The scholarship program will pay tuition, fees, miscellaneous expenses and a monthly stipend to competitively selected participants. There is no other scholarship program available to non-VA employees at this time.
- Patient and Staff Safety
VA Nursing has prioritized the prevention of musculoskeletal injuries to nursing staff in collaboration with national nursing and specialty organizations. The American Nurses Association launched the “Handle with Care” campaign in 2003 to focus education and research efforts on this topic. The VA Patient Safety Center of Inquiry
(Tampa, FL) has created and tested a series of activities known as the Safe Patient Handling and Movement (SPHM) program, and ONS is supporting this program as a top initiative for FY2006.
These SPHM programs have been found to decrease the number and severity of nursing injuries, while improving job satisfaction and patient quality of care and quality of life. Funding to support full implementation of both of these programs will contribute significantly to recruitment and retention of health care staff.
- Clinical Nurse Leader
The Clinical Nurse Leader (CNL) initiative was launched in 2004 to deliver clinical leadership at the micro-system level (individual patient care units.) The CNL is an advanced generalist that delivers and directs practice, evaluates outcomes, assesses risks and works to improve the overall coordination and delivery of care for an in individual/group of patients at the unit level in all VA health care settings. Evidence suggests that a positive relationship exists between the numbers and educational level of professional nurses involved in direct patient care and the quality of the care outcomes. Support for this innovative role is critical for retention.
- Succession Planning
The Office of Nursing Services has placed emphasis on succession planning for nurse executives. There is a program manager dedicated to implementing a program providing support for new nurse executives. In addition, there is a need for formal succession planning for nurse managers, with the development of an assistant nurse manager role.
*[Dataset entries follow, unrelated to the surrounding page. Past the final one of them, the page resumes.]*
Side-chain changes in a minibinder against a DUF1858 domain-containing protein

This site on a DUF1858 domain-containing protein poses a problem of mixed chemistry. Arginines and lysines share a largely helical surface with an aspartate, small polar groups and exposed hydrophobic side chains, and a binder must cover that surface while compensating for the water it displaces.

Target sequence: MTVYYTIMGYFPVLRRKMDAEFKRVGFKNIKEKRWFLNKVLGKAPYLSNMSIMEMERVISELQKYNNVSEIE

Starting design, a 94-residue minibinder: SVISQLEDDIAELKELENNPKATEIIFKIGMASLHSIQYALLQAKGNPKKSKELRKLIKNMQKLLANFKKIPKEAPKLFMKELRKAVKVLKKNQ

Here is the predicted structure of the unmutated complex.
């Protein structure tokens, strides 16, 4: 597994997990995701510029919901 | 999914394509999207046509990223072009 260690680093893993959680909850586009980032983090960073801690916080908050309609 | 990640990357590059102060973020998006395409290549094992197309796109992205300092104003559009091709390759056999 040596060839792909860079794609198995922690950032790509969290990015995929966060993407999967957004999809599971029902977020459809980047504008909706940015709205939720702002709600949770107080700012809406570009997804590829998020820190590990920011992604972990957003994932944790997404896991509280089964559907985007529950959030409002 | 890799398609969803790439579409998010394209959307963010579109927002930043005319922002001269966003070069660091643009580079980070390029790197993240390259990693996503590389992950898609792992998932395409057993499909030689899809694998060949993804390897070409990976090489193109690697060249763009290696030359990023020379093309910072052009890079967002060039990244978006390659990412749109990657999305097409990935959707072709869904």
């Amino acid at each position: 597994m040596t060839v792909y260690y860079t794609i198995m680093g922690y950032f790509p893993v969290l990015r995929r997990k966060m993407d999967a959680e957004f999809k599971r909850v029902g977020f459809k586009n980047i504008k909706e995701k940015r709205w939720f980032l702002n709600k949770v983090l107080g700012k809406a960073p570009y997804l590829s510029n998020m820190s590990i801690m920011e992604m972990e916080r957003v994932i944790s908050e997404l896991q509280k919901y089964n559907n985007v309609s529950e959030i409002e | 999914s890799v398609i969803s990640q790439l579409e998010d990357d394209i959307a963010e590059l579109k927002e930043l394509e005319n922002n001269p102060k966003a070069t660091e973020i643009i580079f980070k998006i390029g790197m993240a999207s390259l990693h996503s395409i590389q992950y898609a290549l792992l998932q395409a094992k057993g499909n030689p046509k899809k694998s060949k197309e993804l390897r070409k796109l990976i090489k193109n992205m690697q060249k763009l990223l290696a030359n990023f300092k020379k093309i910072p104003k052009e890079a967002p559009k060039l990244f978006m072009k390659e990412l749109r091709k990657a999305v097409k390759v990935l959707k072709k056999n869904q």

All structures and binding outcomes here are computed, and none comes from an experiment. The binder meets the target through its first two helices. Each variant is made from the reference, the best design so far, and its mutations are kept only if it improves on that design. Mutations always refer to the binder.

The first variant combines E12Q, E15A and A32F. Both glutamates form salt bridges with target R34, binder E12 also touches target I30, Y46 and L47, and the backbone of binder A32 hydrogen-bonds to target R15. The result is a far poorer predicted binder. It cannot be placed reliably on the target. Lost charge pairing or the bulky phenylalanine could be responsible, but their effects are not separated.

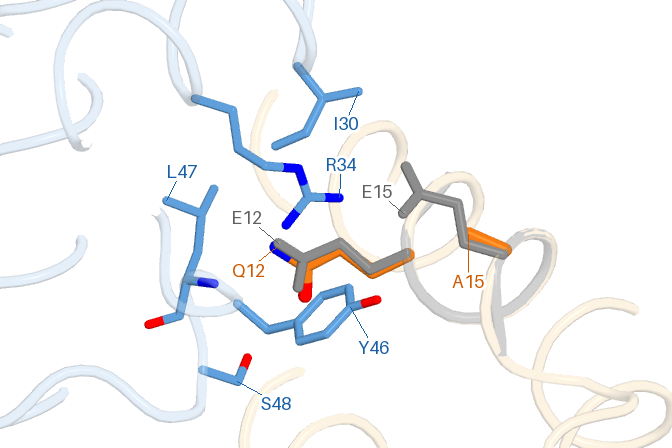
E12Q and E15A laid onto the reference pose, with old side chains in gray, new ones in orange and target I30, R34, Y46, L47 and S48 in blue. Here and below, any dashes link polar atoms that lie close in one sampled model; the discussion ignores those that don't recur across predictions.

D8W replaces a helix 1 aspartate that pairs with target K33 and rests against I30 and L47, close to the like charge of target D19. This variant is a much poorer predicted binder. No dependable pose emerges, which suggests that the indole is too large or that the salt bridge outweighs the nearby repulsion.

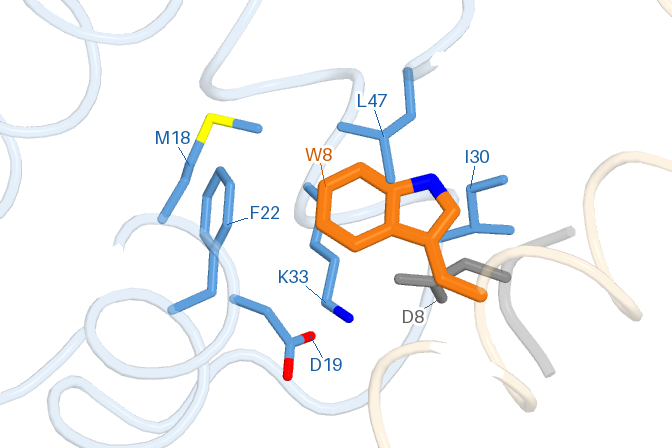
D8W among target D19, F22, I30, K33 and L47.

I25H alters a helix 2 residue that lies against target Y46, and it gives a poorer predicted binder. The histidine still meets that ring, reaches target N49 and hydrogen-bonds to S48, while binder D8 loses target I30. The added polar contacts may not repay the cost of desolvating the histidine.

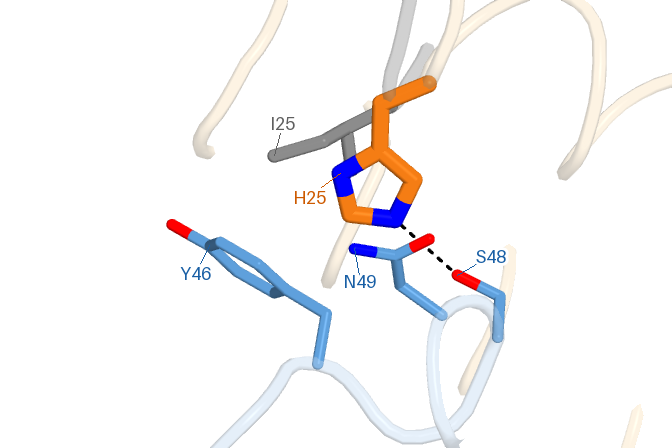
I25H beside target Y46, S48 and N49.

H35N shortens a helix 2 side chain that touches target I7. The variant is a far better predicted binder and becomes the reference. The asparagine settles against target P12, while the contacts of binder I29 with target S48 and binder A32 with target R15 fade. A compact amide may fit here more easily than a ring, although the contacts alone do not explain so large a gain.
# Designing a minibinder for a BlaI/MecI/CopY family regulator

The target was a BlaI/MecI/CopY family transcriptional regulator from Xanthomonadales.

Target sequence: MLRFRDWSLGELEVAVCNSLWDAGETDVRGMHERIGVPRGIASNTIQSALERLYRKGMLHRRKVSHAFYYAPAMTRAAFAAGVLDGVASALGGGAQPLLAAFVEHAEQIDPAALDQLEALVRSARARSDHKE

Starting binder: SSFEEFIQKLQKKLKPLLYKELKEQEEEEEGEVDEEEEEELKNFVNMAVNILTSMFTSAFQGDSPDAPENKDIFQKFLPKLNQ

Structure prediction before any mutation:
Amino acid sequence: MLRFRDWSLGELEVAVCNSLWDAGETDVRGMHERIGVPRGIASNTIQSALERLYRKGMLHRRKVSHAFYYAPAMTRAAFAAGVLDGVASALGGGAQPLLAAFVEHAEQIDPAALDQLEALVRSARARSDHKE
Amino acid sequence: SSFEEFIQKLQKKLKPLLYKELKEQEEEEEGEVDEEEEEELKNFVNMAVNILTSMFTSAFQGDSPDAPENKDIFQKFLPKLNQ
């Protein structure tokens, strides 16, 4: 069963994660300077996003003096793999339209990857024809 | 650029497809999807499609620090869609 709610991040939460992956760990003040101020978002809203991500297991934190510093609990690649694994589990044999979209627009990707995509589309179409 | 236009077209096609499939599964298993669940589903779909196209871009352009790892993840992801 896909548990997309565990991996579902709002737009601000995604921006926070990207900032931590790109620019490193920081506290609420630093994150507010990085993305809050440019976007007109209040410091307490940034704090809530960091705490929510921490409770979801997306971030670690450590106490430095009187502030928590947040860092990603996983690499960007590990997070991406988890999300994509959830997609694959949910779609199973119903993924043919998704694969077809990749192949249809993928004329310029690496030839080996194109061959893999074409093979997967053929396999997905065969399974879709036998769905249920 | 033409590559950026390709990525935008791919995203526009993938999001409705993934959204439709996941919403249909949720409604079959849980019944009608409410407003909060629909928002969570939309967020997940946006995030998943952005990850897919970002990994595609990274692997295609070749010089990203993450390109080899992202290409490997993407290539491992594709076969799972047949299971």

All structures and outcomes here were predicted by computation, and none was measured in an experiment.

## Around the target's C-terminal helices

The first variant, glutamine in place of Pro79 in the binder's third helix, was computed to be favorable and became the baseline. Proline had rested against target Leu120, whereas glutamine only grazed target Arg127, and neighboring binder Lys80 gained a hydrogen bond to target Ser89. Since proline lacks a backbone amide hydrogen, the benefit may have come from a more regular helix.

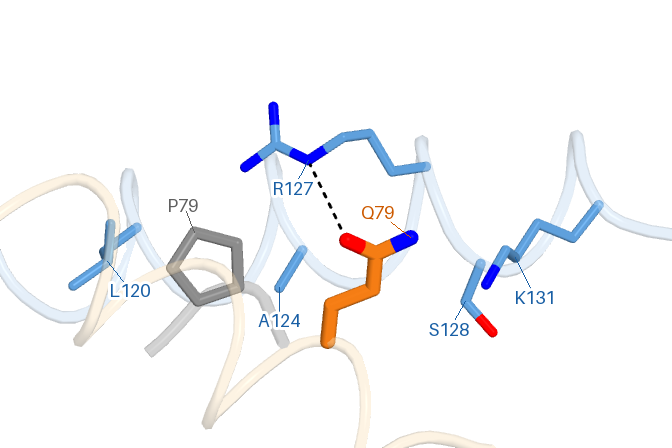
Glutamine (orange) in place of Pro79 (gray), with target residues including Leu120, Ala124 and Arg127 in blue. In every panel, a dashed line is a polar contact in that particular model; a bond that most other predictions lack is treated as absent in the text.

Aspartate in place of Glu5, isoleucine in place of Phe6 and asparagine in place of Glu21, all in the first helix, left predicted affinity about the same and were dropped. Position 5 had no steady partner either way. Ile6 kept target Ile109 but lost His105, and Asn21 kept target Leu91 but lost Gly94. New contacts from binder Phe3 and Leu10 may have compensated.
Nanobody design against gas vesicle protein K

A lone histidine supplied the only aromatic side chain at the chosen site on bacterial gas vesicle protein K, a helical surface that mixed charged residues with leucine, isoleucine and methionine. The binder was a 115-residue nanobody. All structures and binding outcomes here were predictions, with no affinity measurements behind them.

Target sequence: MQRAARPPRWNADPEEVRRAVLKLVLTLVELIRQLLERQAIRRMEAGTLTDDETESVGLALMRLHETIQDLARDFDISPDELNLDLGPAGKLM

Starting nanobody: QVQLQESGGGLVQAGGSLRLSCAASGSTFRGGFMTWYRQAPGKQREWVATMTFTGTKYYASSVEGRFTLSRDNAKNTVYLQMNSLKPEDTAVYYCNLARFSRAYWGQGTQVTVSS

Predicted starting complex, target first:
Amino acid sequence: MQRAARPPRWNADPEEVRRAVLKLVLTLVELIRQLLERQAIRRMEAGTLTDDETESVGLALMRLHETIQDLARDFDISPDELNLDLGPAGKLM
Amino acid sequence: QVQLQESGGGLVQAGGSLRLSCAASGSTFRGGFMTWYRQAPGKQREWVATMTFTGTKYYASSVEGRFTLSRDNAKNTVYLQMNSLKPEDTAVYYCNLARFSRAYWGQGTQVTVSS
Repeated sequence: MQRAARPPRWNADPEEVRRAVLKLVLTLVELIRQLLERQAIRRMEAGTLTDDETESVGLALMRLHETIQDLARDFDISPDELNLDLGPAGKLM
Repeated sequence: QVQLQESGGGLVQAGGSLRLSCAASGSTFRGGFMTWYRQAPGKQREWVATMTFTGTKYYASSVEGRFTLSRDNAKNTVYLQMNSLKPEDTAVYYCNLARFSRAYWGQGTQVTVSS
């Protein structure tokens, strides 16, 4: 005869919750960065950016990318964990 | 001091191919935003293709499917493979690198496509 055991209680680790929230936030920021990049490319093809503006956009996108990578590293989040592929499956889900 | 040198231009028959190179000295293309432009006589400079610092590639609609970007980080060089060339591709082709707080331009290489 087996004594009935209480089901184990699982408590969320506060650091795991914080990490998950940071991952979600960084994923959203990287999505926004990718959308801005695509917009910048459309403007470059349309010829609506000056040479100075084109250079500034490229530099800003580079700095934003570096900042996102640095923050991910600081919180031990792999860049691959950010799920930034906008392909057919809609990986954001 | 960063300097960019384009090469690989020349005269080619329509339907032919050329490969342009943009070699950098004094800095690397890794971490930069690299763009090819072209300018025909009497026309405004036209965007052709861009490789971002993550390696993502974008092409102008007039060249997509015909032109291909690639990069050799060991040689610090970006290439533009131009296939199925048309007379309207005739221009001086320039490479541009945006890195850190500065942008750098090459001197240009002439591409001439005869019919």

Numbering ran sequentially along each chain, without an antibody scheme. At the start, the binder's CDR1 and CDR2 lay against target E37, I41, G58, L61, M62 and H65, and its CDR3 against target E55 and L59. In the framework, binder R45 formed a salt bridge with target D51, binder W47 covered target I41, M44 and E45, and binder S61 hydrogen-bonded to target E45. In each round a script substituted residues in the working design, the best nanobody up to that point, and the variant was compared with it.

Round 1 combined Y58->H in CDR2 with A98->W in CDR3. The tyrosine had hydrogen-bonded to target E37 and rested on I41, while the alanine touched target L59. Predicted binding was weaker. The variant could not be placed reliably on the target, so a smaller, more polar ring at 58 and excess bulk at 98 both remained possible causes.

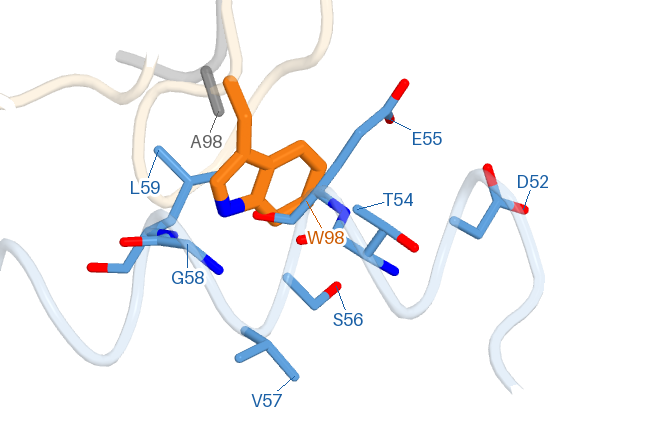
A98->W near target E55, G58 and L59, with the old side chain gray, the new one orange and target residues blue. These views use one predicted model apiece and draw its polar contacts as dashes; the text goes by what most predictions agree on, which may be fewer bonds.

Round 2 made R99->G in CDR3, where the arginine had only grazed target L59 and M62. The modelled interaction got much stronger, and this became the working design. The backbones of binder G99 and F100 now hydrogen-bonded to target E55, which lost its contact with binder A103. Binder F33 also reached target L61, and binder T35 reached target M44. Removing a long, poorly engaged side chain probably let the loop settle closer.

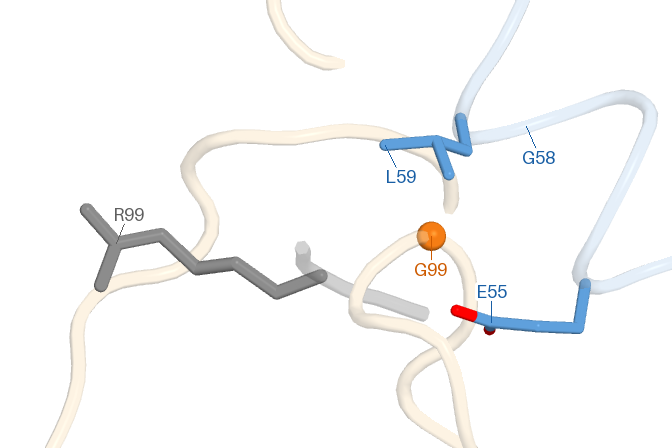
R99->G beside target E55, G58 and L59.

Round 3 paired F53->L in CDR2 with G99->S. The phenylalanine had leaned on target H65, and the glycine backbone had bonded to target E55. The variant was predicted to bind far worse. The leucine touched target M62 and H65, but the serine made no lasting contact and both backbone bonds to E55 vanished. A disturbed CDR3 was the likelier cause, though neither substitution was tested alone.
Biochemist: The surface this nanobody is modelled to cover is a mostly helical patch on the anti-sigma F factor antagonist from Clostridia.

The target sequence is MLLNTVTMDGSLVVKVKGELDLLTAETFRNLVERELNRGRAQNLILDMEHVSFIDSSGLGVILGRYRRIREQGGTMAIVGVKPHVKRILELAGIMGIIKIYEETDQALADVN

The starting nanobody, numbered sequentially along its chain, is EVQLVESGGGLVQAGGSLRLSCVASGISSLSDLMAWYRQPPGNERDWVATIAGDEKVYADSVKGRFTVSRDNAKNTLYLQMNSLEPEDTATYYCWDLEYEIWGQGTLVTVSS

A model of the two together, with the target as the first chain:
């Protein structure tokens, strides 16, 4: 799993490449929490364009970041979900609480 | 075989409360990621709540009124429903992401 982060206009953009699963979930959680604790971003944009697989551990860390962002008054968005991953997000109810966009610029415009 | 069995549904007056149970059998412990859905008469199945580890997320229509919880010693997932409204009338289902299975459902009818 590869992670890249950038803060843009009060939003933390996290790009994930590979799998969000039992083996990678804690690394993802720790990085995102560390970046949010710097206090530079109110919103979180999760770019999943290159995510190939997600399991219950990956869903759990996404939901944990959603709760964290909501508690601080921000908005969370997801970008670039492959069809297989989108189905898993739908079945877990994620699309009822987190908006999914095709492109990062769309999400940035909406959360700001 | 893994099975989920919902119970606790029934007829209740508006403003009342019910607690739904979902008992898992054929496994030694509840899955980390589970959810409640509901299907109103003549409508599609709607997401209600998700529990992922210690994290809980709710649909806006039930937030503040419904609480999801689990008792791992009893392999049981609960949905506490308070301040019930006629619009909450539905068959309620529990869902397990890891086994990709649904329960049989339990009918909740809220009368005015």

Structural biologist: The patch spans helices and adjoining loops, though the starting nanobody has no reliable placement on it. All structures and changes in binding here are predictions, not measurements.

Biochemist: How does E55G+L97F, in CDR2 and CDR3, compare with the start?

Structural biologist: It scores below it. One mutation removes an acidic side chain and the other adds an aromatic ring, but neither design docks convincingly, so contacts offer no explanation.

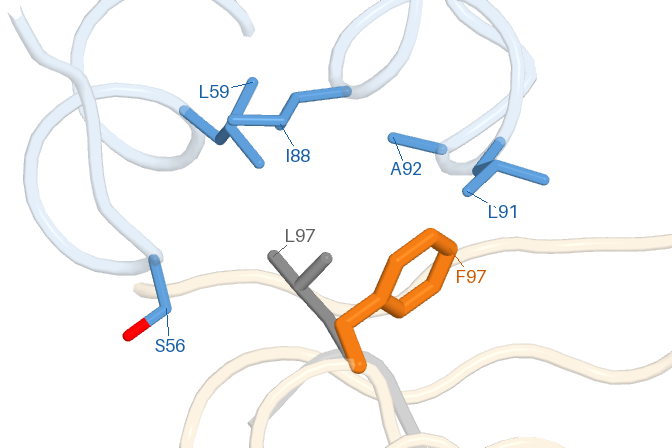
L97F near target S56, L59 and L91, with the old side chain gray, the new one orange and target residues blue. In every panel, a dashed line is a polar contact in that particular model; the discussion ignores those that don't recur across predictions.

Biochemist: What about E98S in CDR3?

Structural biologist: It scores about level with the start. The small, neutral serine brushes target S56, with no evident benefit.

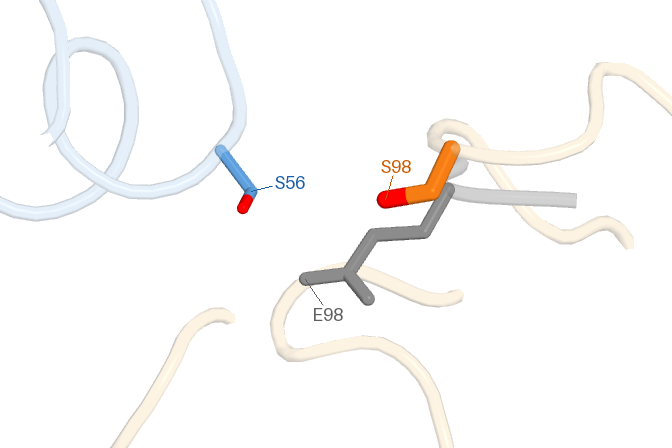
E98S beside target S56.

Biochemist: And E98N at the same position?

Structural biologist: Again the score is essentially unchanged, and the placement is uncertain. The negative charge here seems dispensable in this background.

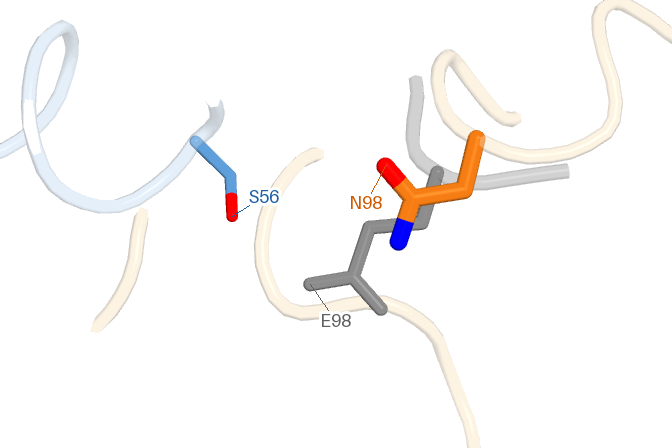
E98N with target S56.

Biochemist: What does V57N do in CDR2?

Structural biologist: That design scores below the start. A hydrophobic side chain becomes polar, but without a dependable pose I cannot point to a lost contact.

This is in progress through the Office of Nursing Services.
- Magnet Hospital Environment
The magnet characteristic was used in the 1981 study of hospitals conducted by Margaret McClure and colleagues of the American Academy of Nursing. The study determined that a hospital that successfully attracted and retained nurses possessed certain characteristics. In the early 1990's the American Nurses Credentialing Center launched the Magnet Recognition Program which was based on hospitals (and other health care organizations which were added later) demonstrating these magnet characteristics.
Magnet environments provide supports for the work of nursing – autonomy, maximized participation in Medical Center governance, adequate support personnel, are just some tenets of the Magnet environment.
It is critical that VHA support the environment necessary to provide a model that results in professional satisfaction for the nurse. Although not necessarily magnet status, the support of the Magnet environment is critical.